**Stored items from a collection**
*** Block opens ***
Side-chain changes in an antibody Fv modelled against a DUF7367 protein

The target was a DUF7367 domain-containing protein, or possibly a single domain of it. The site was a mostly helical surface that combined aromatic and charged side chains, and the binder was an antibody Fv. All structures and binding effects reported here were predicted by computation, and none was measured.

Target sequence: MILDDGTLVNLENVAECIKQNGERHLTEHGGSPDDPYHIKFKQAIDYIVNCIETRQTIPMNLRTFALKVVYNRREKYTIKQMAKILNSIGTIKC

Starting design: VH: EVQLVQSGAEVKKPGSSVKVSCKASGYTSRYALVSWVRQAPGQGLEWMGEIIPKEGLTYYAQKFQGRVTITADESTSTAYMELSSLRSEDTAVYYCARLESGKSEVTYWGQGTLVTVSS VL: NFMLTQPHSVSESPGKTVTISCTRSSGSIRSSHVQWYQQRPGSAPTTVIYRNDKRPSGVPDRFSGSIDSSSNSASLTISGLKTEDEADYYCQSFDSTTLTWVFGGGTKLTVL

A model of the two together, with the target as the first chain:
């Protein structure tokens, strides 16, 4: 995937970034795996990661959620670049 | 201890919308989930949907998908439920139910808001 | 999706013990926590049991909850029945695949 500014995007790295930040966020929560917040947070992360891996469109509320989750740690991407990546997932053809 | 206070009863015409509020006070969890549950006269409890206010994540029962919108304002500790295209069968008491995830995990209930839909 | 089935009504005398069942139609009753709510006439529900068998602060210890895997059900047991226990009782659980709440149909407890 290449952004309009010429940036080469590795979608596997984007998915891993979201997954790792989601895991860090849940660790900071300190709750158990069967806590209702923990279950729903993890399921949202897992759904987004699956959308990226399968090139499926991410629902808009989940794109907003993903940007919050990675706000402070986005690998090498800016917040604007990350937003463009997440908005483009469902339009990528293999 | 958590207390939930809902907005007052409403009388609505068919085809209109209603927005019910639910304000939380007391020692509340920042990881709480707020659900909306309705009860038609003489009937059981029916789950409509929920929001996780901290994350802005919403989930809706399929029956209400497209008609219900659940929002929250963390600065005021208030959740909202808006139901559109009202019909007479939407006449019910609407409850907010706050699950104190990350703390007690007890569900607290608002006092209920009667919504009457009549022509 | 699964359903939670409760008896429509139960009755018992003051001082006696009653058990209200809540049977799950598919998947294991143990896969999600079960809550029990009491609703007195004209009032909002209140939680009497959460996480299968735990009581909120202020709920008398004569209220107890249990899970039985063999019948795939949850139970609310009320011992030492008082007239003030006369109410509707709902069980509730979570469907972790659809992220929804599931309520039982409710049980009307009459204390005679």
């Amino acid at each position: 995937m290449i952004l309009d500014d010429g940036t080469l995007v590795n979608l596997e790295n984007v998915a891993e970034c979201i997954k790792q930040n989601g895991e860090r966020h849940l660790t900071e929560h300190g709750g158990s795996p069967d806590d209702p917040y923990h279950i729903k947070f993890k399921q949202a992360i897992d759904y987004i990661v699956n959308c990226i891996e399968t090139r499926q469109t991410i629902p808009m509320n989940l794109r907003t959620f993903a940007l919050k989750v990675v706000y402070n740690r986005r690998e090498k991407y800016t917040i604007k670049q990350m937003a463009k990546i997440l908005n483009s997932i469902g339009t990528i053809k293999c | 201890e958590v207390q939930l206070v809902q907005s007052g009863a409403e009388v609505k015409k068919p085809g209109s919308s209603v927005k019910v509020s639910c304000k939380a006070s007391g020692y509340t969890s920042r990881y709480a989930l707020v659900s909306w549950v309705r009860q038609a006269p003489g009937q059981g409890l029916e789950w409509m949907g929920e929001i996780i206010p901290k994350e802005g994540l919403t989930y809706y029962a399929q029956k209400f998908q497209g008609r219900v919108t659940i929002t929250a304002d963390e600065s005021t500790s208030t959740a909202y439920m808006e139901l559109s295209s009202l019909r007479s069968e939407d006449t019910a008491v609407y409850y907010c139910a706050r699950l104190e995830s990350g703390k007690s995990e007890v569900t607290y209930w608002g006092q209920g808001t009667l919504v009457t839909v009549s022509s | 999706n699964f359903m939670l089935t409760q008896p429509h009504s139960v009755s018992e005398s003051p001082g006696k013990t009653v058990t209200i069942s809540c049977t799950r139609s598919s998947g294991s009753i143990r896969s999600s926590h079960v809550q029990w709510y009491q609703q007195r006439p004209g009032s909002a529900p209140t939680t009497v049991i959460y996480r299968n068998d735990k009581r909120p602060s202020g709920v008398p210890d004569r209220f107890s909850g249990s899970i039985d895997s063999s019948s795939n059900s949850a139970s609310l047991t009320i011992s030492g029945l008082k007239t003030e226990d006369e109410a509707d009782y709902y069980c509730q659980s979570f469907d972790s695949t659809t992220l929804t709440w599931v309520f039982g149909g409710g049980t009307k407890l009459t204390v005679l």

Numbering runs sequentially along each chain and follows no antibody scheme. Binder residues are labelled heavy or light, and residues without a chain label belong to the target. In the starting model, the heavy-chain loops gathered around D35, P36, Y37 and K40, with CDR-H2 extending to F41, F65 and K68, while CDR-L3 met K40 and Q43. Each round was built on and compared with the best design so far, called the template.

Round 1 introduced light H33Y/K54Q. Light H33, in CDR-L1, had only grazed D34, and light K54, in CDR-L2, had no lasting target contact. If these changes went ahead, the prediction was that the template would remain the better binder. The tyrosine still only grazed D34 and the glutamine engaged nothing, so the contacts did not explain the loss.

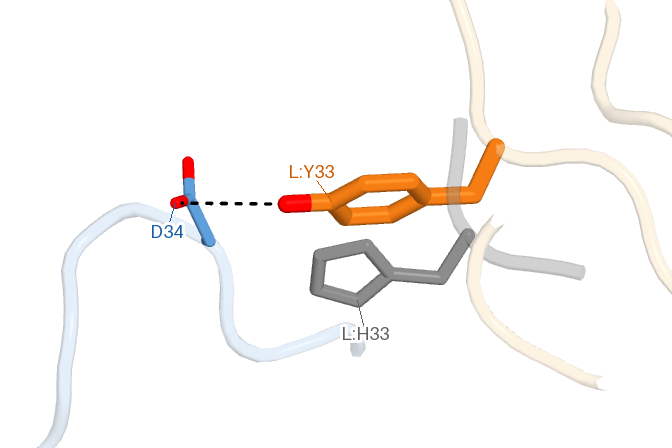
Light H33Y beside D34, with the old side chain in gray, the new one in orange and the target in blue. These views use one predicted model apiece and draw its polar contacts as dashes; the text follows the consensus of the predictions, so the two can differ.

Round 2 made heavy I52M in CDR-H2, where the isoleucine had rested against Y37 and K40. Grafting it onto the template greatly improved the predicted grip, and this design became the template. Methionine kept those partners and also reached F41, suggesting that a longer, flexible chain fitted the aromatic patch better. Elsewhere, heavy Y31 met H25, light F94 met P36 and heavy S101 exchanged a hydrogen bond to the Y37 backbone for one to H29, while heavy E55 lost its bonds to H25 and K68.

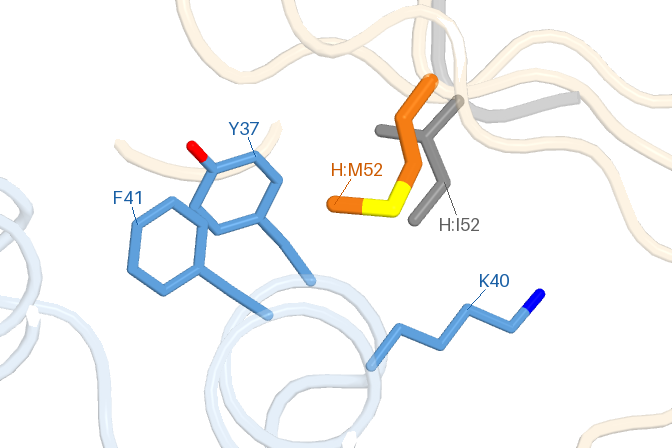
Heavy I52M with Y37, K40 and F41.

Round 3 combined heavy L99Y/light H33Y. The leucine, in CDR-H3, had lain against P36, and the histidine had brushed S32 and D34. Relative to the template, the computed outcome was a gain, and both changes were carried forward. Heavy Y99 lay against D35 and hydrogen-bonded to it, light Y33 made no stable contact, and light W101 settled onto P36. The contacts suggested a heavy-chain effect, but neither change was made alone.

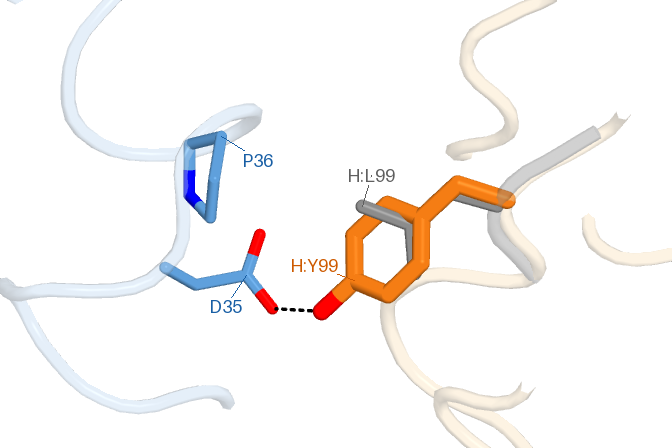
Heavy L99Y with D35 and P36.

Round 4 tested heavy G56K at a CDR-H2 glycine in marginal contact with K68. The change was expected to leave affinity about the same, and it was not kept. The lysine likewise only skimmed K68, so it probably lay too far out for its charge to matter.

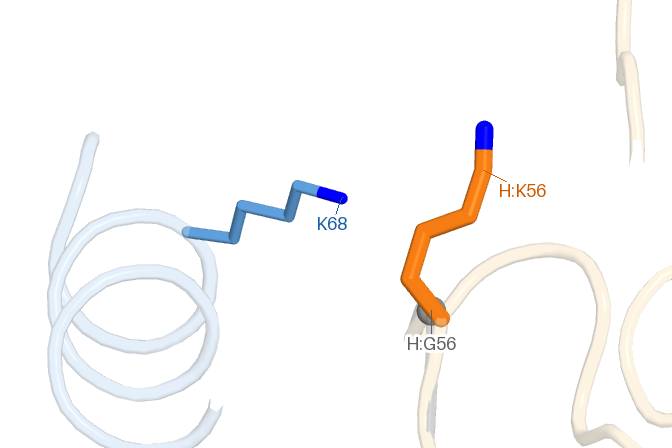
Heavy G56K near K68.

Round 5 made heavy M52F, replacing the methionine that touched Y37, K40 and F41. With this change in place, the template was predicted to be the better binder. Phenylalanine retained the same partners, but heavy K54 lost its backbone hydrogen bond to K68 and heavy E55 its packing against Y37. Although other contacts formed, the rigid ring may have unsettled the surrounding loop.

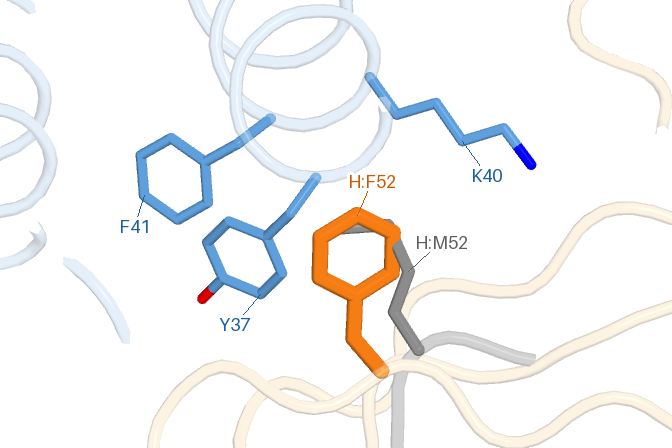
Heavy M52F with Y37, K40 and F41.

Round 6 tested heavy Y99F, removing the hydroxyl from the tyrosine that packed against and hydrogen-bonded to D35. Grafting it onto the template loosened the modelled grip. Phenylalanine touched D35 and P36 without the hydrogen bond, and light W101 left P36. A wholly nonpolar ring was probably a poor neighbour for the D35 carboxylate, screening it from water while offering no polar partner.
*** Block closes ***
Every line above that includes the word "modelled" should be listed.

Side-chain changes in an antibody Fv modelled against a DUF7367 protein
Round 6 tested heavy Y99F, removing the hydroxyl from the tyrosine that packed against and hydrogen-bonded to D35. Grafting it onto the template loosened the modelled grip. Phenylalanine touched D35 and P36 without the hydrogen bond, and light W101 left P36. A wholly nonpolar ring was probably a poor neighbour for the D35 carboxylate, screening it from water while offering no polar partner.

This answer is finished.